Sunshine McButtercup
Absolutely. This mini-documentary detailing Western propaganda is making its way through the pipes. The source of production matters not because it’s dead on balls true.
http://superchief.tv/leaked-north-korean-documentary-exposes-western-propaganda-and-its-scary-how-true-it-is/
I love the clip near the beginning of some contest show hosted by Oprah where people are screaming and crying over the chance of winning some fancy sneakers or a new blender. Reminds me of the Black Friday herds.
tc
I think Bruce Wilder is dead on target with his believing/belonging statement. The conservatives in my family and my circle of acquaintances see themselves as intellectually brave and contrarian for opposing liberal ideas and the lax morals that go with them, when really they are just too cowardly to confront real authority like the military or big business interests or to go against the prevailing sentiments of their peer group. Much easier to gripe about the blahs and illegals mooching and ruining everything. Too cowardly to even admit to themselves.

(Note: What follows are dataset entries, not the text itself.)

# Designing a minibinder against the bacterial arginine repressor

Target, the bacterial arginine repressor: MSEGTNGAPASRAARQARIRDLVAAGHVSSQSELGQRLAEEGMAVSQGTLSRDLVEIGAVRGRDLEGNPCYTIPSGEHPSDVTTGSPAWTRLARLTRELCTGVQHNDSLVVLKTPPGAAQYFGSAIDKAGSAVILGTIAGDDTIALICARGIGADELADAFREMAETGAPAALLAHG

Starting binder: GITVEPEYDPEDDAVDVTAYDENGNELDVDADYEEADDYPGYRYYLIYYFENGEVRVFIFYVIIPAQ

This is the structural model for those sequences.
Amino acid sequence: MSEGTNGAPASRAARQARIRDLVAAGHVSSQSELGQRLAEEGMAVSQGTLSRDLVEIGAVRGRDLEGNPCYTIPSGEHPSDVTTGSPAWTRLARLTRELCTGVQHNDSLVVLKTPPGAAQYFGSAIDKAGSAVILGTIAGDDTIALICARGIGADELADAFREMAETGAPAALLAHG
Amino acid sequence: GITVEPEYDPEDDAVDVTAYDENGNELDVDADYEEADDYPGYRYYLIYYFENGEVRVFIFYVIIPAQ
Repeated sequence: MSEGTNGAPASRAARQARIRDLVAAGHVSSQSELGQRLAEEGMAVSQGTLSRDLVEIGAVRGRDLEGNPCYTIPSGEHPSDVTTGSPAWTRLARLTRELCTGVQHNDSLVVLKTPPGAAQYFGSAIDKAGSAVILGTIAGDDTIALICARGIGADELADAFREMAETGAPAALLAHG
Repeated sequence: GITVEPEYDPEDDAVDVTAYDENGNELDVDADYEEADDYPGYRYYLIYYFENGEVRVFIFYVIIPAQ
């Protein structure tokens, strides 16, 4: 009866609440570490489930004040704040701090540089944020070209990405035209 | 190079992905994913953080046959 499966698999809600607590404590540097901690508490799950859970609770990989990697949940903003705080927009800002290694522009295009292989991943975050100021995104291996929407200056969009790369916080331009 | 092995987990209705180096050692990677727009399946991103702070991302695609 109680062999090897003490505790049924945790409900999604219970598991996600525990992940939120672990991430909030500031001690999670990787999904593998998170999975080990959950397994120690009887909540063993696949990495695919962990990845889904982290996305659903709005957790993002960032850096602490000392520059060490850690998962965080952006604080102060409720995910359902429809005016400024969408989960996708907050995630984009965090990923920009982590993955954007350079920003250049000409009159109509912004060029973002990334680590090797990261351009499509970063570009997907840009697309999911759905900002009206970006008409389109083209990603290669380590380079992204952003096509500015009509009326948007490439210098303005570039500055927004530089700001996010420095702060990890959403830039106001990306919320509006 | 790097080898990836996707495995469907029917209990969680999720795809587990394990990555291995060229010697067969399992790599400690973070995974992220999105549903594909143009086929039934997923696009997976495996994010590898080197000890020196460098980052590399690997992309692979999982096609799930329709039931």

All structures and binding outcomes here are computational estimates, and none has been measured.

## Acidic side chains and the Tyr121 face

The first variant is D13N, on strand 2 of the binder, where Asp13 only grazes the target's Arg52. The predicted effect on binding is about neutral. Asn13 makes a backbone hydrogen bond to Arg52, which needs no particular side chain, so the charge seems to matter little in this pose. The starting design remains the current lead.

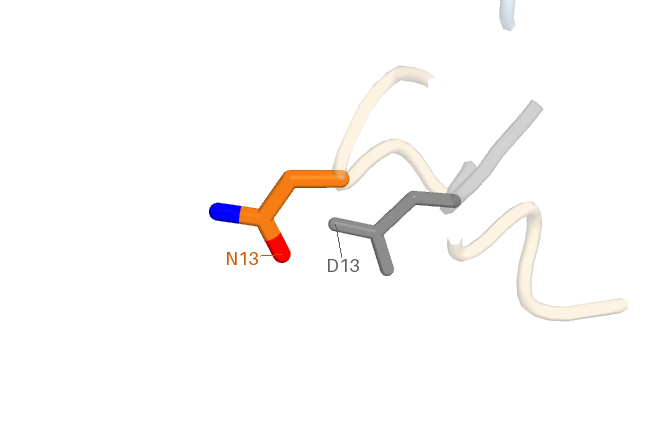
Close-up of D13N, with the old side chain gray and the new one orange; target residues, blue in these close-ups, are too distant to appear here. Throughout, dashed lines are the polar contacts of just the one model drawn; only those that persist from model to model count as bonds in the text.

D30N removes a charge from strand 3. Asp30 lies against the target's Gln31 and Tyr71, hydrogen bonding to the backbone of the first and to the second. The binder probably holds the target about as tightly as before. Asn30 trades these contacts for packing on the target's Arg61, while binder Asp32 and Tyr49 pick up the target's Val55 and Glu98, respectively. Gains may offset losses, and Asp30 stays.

Same dynamic on the what-passes-for-left-in-the-US when it comes to facing up to Obama’s failings as a liberal. They can’t face the fact that we are fukt from both ends, as when they try to shut the Cassandras down for pointing out the problems unless they’ve got a solution (a very simple one at that) ready to solve it all for them. Mustn’t be negative, dude, that’s not cool.
Celsius 233
At bottom, isn’t it about the abdication of personal responsibility?
Formerly T-Bear
Bruce Wilder December 5, 2013
Might add: the ‘failure to maintain and manage complex relationships’ to your list even though it may underlay the other symptoms listed. Gresham’s dynamic obtains wherever value rests, and power (and its attendant wealth) may be the ultimate value. Making a connection with an observation that psychopathic has certain survival qualities the less endowed don’t demonstrate, power and wealth are naturally attractive to the psychopath as paramount survival means. This makes it important for those other social interests to know, understand and control those having the psychopathic condition and strongly limit their access to power. To fail to do so creates the conditions now at play.
Where once the play of the corporate psychopath was contained and limited to and spent in corporate politics, only a selected cream allowed access to the machinery of corporate power, that filter no longer is in place and the machinery of corporate power is now firmly in control of unmodified, unregulated psychopathic propensities, and that piper will be paid. It is possible a means of bringing corporate power back under social control can be found but that is not probable. The most probable means of regaining control seems to be the collapse of power itself, made increasingly possible through the collapse of complexity and the means of managing complexity. As always, an alternative to and understanding of the necessary conditions to rebuild the social organization would not be amiss.
alyosha
@Sunshine – thank you so much for the link to “Propaganda”!